◆ Brief: Using the records below, write out only the lines from the line containing "S30R, with the" up to and including the line containing "F52H among the", exactly, with no pictures.

Exercise data Block Start

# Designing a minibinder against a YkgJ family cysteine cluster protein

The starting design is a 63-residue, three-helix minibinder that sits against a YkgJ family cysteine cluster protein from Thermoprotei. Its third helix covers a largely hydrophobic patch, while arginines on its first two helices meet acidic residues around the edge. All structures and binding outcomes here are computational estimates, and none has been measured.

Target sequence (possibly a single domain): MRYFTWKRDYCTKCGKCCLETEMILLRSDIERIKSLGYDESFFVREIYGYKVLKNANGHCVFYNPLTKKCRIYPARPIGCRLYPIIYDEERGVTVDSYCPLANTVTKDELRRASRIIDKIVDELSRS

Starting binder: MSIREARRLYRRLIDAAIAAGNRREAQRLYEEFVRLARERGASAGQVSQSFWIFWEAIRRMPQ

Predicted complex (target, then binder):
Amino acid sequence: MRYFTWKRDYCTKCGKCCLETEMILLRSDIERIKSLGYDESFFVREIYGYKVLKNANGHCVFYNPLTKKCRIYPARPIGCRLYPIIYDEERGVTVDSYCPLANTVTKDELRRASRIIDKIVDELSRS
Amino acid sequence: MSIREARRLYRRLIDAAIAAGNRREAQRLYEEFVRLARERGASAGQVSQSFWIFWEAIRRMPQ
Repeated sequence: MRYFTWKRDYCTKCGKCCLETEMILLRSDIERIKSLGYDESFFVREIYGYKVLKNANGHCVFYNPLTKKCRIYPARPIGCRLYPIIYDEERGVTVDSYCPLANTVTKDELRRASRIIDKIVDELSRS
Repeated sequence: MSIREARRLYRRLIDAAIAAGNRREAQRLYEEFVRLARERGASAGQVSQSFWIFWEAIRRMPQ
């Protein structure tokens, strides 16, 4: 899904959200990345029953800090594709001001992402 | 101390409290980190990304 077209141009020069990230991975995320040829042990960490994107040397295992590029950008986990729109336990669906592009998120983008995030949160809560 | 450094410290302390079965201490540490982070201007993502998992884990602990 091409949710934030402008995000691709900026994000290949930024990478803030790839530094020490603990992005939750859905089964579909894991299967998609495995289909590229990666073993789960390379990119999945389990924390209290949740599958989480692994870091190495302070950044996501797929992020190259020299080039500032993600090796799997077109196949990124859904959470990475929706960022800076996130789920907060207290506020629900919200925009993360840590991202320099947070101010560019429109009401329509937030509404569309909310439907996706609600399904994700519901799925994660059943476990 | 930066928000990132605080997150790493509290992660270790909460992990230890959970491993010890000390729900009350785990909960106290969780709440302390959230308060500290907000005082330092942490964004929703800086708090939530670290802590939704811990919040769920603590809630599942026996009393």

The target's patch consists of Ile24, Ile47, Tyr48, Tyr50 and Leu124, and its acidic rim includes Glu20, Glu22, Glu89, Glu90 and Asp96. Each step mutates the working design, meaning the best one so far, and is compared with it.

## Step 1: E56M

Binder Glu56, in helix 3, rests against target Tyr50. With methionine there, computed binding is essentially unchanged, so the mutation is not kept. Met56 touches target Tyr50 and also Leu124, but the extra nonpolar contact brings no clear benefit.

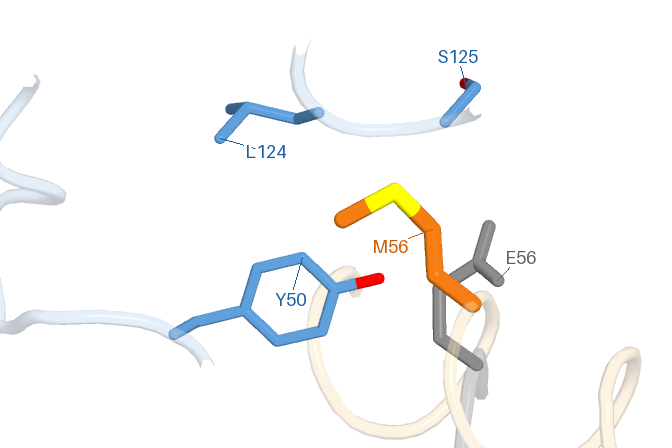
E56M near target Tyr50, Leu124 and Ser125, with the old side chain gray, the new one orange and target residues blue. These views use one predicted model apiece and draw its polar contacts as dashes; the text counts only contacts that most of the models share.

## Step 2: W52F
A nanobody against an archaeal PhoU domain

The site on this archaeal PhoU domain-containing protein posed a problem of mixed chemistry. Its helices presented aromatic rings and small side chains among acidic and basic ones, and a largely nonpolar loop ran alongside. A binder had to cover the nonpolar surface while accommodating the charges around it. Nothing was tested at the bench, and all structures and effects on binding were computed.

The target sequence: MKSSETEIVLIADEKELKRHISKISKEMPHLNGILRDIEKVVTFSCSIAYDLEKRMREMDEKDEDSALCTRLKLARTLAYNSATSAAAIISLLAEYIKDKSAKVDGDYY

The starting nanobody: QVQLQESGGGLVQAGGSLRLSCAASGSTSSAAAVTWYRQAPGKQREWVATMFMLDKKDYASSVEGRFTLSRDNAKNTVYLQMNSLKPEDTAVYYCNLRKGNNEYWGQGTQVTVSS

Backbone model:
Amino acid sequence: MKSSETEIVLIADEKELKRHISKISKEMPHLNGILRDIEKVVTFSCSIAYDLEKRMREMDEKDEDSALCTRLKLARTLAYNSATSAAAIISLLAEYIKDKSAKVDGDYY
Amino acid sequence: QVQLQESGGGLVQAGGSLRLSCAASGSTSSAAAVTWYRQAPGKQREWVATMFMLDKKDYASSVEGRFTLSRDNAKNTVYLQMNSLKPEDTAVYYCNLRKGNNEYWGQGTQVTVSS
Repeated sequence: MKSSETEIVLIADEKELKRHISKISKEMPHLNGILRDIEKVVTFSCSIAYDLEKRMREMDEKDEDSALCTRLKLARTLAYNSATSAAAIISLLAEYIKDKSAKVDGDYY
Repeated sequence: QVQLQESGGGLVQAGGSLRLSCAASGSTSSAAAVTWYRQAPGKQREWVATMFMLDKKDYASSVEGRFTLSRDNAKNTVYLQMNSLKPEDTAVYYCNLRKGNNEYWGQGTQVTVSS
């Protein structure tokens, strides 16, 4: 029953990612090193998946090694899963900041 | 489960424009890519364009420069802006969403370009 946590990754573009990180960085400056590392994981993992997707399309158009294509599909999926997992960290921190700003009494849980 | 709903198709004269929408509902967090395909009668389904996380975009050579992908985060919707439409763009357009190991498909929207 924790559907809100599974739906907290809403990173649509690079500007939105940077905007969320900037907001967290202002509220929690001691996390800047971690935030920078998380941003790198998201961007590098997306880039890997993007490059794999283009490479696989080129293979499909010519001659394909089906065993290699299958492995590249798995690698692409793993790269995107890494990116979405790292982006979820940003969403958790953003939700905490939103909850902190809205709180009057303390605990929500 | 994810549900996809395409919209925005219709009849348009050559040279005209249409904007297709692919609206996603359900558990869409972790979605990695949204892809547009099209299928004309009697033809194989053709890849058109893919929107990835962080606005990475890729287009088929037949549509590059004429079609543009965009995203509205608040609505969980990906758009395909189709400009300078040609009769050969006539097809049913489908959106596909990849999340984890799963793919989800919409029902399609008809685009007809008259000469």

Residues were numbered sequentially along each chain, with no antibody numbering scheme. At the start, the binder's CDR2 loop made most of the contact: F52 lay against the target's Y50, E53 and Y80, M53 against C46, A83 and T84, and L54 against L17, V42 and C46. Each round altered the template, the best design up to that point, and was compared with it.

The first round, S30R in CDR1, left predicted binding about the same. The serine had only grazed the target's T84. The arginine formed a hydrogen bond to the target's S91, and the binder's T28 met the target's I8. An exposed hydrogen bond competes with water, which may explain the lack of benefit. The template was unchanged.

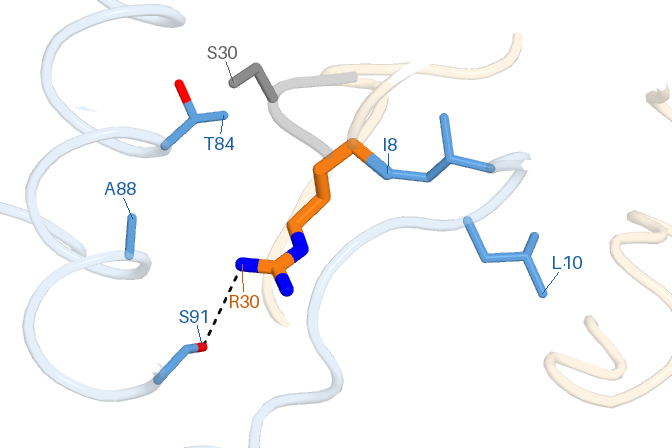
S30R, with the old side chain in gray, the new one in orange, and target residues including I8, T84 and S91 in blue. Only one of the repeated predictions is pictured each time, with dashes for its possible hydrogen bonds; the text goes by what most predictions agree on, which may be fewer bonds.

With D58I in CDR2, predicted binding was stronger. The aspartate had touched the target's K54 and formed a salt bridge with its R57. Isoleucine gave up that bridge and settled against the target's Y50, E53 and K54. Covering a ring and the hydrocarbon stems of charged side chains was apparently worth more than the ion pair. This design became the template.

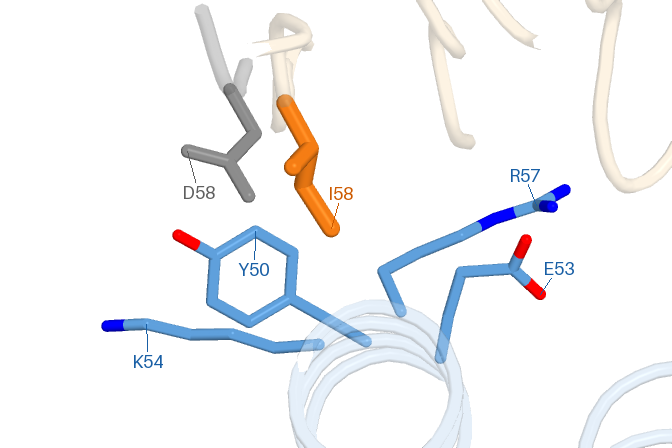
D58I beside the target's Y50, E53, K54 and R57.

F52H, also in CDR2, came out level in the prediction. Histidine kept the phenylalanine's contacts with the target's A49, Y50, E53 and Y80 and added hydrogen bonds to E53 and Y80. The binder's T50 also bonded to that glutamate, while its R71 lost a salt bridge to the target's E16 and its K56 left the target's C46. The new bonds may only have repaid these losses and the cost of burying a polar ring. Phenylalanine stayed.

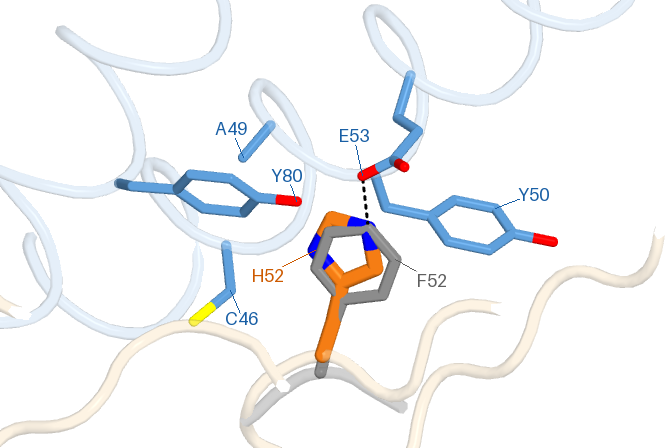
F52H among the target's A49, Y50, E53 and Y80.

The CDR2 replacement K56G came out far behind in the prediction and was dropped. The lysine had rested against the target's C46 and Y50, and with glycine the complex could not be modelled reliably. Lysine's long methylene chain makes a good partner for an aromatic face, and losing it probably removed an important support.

Exercise data Block End

◆ Response:
S30R, with the old side chain in gray, the new one in orange, and target residues including I8, T84 and S91 in blue. Only one of the repeated predictions is pictured each time, with dashes for its possible hydrogen bonds; the text goes by what most predictions agree on, which may be fewer bonds.

With D58I in CDR2, predicted binding was stronger. The aspartate had touched the target's K54 and formed a salt bridge with its R57. Isoleucine gave up that bridge and settled against the target's Y50, E53 and K54. Covering a ring and the hydrocarbon stems of charged side chains was apparently worth more than the ion pair. This design became the template.

D58I beside the target's Y50, E53, K54 and R57.

F52H, also in CDR2, came out level in the prediction. Histidine kept the phenylalanine's contacts with the target's A49, Y50, E53 and Y80 and added hydrogen bonds to E53 and Y80. The binder's T50 also bonded to that glutamate, while its R71 lost a salt bridge to the target's E16 and its K56 left the target's C46. The new bonds may only have repaid these losses and the cost of burying a polar ring. Phenylalanine stayed.

F52H among the target's A49, Y50, E53 and Y80.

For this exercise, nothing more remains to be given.